The Mental Health Commission’s Activity Report 2024 records that only 14 of 66 approved centres (21.2%) provided an ECT service in 2024, with 79% of national programmes concentrated in four centres and one health region neither administering nor referring residents for ECT (Mental Health Commission 2025). For trainees whose rotations fall outside this small number of higher-volume services, routine ECT exposure is unlikely to be a default feature of training. More fundamentally, this concentration means patients in some regions cannot readily or equitably access an effective treatment when indicated; the training gap is, in this sense, downstream of a service-access gap that affects patients first.
Taken together, these observations raise a question: whether a self-reinforcing pattern may be emerging, in which limited curriculum-level attention to procedural ECT exposure, geographically concentrated provision, and a progressively narrower pool of trainees with confident experience reinforce one another over time. Where exposure is this structurally scarce and unevenly distributed, a model resting largely on individual trainee initiative may be insufficient to sustain the pipeline. Where delivered, ECT remains effective: 91.4% of 2024 programmes recorded improvement as the outcome (Mental Health Commission 2025).
The wider move towards Entrustable Professional Activities (EPAs) in postgraduate training (Ranjith Reference Varvari, Duddu and Ranjith2024; Ten Cate Reference Ten Cate2005) may be relevant. As a discrete, well-defined intervention, ECT lends itself to an EPA framing. At present, absent curriculum-level guidance, the minimum exposure and competence standards for completing the administration DOPS rest with individual practitioners, introducing variation in what ‘competence’ means across sites. An EPA-based approach, or a capabilities framework along the lines of the RCPsych document, could make these expectations explicit and consistent.

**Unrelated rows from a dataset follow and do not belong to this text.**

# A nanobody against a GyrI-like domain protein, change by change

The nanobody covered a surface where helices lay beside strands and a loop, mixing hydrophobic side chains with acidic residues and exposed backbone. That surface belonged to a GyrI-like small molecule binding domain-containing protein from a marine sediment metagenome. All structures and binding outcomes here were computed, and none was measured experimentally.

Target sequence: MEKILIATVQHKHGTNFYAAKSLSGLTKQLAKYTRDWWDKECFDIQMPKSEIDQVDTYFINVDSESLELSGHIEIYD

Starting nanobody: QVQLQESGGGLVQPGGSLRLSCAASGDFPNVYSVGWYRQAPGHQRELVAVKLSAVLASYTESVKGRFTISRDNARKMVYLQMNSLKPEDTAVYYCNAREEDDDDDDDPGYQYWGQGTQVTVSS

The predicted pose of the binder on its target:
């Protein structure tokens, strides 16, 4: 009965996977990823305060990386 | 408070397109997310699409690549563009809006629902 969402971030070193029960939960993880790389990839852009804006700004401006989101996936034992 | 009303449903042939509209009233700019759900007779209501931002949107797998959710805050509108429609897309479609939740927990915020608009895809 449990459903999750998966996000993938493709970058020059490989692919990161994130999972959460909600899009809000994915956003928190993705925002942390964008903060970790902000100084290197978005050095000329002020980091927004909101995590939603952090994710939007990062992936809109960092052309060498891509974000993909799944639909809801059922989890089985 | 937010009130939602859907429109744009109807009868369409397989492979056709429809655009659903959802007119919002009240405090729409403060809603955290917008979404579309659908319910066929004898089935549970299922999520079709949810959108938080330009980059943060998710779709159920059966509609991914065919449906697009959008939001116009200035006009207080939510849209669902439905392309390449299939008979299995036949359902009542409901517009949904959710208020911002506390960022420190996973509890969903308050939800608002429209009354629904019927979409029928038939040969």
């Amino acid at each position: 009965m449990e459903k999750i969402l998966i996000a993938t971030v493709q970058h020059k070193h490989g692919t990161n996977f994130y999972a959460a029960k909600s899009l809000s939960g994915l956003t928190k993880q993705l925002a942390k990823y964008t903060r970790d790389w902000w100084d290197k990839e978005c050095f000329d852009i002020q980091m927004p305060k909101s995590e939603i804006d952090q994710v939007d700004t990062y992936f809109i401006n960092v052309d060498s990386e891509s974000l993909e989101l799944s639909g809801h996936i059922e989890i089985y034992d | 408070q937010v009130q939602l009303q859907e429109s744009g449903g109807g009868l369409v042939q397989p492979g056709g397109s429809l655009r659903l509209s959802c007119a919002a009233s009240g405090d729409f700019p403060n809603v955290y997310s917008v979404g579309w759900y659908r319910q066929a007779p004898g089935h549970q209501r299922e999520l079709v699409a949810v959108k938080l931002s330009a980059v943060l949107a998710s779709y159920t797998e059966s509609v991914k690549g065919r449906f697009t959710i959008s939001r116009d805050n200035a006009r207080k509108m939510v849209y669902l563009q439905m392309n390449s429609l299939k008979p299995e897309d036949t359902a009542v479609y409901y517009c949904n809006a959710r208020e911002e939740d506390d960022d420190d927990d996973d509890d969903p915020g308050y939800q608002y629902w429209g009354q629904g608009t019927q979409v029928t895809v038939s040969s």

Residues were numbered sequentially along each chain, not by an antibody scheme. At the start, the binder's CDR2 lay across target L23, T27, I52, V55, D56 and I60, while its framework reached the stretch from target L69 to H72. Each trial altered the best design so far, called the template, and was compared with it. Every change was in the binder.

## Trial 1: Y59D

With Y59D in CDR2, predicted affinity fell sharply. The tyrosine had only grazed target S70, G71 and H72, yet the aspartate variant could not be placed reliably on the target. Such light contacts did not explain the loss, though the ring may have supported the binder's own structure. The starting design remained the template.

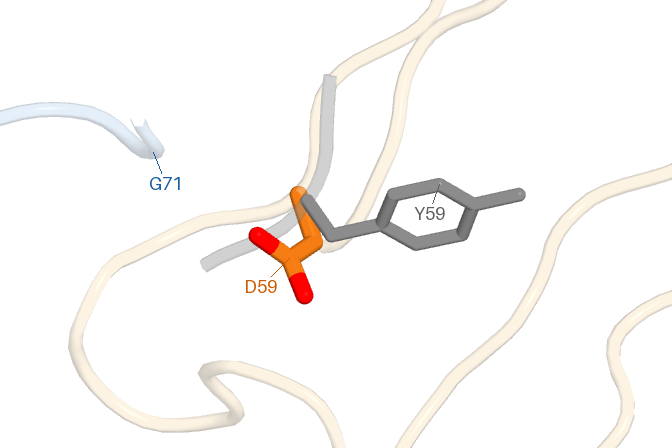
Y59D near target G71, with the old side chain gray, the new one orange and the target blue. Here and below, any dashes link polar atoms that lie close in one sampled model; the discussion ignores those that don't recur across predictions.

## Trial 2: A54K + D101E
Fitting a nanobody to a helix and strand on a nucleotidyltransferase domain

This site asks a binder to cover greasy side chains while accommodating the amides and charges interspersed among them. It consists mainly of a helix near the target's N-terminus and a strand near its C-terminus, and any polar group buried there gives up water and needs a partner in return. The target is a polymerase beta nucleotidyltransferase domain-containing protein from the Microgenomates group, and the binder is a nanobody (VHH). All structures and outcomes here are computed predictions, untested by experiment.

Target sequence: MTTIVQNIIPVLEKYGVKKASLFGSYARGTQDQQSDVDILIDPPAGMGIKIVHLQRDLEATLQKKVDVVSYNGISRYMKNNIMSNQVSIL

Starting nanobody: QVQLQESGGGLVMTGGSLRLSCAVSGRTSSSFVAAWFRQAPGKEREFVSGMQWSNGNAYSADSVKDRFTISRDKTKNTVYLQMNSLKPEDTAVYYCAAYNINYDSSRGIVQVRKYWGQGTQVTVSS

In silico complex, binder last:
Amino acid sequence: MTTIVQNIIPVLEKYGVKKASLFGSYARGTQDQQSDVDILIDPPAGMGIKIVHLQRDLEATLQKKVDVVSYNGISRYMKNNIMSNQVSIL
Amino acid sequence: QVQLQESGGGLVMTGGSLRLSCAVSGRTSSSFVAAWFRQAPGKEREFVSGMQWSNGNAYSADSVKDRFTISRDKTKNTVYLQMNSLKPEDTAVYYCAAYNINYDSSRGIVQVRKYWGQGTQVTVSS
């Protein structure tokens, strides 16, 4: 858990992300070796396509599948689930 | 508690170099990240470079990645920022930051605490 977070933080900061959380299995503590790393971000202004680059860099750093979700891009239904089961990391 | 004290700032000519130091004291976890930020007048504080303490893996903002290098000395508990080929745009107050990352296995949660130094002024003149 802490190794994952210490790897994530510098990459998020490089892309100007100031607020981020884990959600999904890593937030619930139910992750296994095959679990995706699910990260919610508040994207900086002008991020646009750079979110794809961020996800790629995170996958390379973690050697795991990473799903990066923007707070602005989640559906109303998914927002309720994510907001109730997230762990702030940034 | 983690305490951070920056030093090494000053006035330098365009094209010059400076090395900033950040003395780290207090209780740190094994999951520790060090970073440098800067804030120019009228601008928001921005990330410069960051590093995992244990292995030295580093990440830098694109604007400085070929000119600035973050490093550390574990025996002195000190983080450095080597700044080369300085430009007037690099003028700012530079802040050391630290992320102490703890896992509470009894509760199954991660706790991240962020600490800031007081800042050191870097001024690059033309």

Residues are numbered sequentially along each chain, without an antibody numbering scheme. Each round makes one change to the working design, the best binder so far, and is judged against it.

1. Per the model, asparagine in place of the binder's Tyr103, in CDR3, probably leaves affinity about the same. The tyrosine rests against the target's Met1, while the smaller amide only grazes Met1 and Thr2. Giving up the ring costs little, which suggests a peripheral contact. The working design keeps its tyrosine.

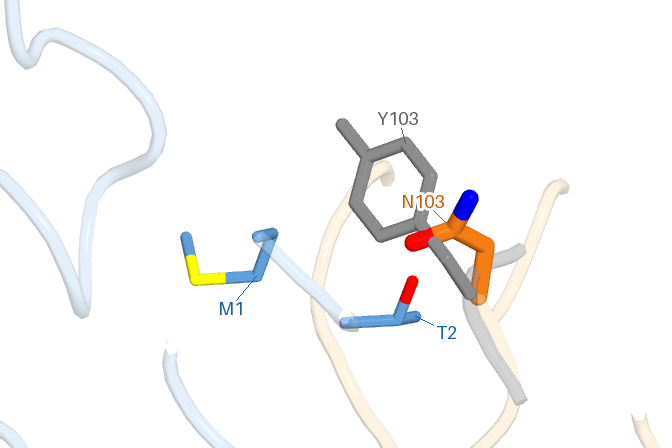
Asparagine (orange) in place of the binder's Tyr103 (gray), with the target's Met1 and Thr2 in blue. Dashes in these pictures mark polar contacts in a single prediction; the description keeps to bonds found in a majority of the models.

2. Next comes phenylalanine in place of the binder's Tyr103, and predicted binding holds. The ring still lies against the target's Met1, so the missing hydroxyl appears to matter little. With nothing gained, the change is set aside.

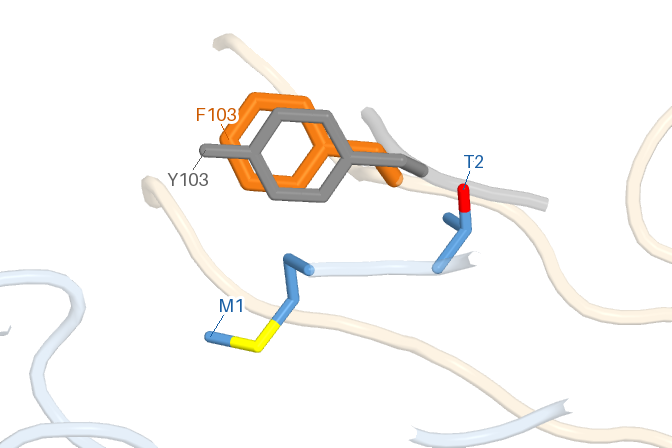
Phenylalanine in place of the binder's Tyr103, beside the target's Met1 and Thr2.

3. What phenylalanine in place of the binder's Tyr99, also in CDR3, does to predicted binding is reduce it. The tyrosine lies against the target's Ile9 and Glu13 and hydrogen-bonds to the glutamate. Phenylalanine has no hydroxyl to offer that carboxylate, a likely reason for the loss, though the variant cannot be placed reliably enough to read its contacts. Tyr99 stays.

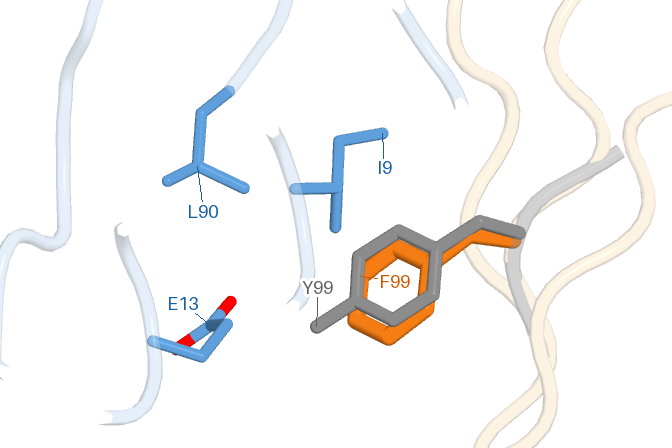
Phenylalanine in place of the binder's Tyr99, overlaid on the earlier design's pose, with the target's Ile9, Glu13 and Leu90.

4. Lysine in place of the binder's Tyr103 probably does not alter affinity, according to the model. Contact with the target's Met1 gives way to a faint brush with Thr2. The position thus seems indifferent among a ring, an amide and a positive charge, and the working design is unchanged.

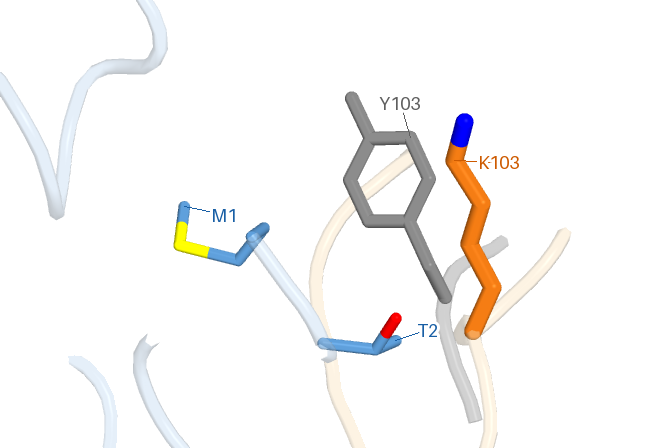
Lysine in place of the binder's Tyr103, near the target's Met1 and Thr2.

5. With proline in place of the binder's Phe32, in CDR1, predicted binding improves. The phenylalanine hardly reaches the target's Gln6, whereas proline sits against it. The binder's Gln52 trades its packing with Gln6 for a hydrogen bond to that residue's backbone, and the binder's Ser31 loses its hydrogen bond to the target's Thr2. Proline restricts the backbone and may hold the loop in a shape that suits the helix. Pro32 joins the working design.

What is less clear is how trainees and consultants experience this landscape. To my knowledge, no recent Irish data describe trainee exposure across sites, self-rated confidence in recommending or delivering ECT at different stages, or consultant views on current provision. A national survey of BST and HST trainees and consultants could help inform whether a more structured capabilities framework would be useful here. ECT remains one of the most effective interventions in psychiatry for the conditions in which it is indicated (Semple et al. Reference Semple, Suveges and Steele2024; Tor et al. Reference Tor, Tan, Martin and Loo2021); a clearer picture of how Irish training prepares psychiatrists to use it would, I suggest, be a valuable first step.
Funding statement
This research received no specific grant from any funding agency, commercial or not-for-profit sectors.
Competing interests
The author is a member of the College of Psychiatrists of Ireland Training Committee; the views expressed are personal and do not represent those of the college. No other competing interests are declared.
Ethical standards
The author asserts that all procedures contributing to this work comply with the ethical standards of the relevant national and institutional committee on human experimentation and with the Helsinki Declaration of 1975, as revised in 2008.